Because EA treatments are not yet proven, they cannot appropriately be described as entitlements,15 nor should failure to disclose be met with the same level of opprobrium as failure to disclose standard treatment options. Nonetheless, Vermeulen et al. are justified in arguing that more physician disclosure regarding EA would be a good thing, as it is unlikely that all patients who might be reasonable candidates for the pathway are currently taking advantage of it. The authors’ recommendations regarding training, publicly available information about pharmaceutical company EA policies, and efforts to overcome misconceptions about barriers to EA are all steps in the right direction. Efforts directed to making sure that EA offers are not made only to the most privileged patients are especially important, as the authors note. Clearer guidelines to help clarify when clinicians should disclose EA options, which options they should disclose, and when they are justified in refraining from doing so could help improve consistency across physicians, although disparities in the institutional resources available to support EA will likely remain — as they do in all areas of the US health care system.

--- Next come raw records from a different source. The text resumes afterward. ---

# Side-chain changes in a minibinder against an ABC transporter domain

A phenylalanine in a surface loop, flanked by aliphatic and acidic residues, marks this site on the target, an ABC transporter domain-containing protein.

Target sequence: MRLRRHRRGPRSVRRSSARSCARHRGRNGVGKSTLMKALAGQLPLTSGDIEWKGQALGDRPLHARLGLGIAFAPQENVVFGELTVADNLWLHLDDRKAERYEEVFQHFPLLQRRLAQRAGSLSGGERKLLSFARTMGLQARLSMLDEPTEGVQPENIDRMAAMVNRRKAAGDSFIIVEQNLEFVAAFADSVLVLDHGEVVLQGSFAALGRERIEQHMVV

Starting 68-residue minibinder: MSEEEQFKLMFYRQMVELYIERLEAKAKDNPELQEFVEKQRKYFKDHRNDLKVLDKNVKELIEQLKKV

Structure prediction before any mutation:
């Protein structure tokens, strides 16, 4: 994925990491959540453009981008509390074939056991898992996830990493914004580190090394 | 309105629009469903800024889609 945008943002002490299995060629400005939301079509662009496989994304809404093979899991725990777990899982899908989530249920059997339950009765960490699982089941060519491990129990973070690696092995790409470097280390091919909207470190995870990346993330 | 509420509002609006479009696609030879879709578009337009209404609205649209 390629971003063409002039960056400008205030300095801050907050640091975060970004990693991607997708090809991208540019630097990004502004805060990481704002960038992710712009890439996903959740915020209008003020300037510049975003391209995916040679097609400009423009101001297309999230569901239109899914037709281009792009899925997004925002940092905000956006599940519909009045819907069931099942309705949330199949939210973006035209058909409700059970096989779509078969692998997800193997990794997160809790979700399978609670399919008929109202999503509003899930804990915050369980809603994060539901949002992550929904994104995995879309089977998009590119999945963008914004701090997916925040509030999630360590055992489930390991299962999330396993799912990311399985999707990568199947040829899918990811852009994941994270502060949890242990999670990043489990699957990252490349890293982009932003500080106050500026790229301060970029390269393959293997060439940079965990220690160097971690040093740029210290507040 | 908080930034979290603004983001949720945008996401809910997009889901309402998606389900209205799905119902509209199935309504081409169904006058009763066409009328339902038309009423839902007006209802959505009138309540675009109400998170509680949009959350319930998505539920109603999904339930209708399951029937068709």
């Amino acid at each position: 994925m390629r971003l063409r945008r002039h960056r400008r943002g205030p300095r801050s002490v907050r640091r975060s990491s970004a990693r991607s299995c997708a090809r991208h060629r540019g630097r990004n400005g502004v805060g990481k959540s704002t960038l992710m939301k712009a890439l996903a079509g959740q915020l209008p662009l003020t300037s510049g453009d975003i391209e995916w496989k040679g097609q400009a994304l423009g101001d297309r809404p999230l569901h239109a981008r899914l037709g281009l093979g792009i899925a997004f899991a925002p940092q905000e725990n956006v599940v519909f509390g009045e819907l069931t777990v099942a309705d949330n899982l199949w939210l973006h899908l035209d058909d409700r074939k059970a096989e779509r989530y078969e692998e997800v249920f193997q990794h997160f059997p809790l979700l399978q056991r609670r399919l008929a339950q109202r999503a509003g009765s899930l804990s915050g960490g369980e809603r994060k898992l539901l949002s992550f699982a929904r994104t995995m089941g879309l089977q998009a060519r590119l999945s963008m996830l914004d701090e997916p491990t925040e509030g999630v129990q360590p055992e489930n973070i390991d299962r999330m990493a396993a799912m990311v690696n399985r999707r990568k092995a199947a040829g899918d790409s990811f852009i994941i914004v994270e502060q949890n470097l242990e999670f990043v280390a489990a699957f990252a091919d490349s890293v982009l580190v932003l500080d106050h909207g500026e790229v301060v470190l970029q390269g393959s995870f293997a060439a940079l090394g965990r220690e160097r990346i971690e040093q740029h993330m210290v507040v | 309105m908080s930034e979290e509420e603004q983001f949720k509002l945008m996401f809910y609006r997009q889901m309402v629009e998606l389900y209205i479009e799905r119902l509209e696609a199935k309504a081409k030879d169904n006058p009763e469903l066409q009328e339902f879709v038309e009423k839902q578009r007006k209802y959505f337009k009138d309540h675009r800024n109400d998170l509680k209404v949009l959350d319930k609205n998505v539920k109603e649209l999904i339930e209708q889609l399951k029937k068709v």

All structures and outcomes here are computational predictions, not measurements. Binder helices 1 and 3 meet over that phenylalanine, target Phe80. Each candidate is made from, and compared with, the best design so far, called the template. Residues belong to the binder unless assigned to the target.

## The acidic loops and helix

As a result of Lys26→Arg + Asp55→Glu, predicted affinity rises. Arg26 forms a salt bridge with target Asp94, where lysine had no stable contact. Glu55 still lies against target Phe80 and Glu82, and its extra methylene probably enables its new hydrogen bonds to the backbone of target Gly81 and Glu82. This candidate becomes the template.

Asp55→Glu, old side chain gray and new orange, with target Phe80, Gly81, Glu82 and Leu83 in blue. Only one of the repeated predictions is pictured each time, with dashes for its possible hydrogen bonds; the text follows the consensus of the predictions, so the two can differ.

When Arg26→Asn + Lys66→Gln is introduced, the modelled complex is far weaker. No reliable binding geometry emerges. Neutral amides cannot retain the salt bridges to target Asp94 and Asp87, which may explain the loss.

Although not mutually exclusive to EA, given the requirement that trial participation be unavailable to patients seeking to use that pathway, there is one more critical physician obligation to patients who have exhausted approved treatment options — one that should receive far more attention than it has. Physicians should help identify and then encourage patients to participate in trials for which they are eligible. This approach can both promote access to potentially beneficial investigational treatments for patients today and generate knowledge to prospectively inform the standard of care for patients tomorrow.
Note
The author has no conflicts of interest to disclose.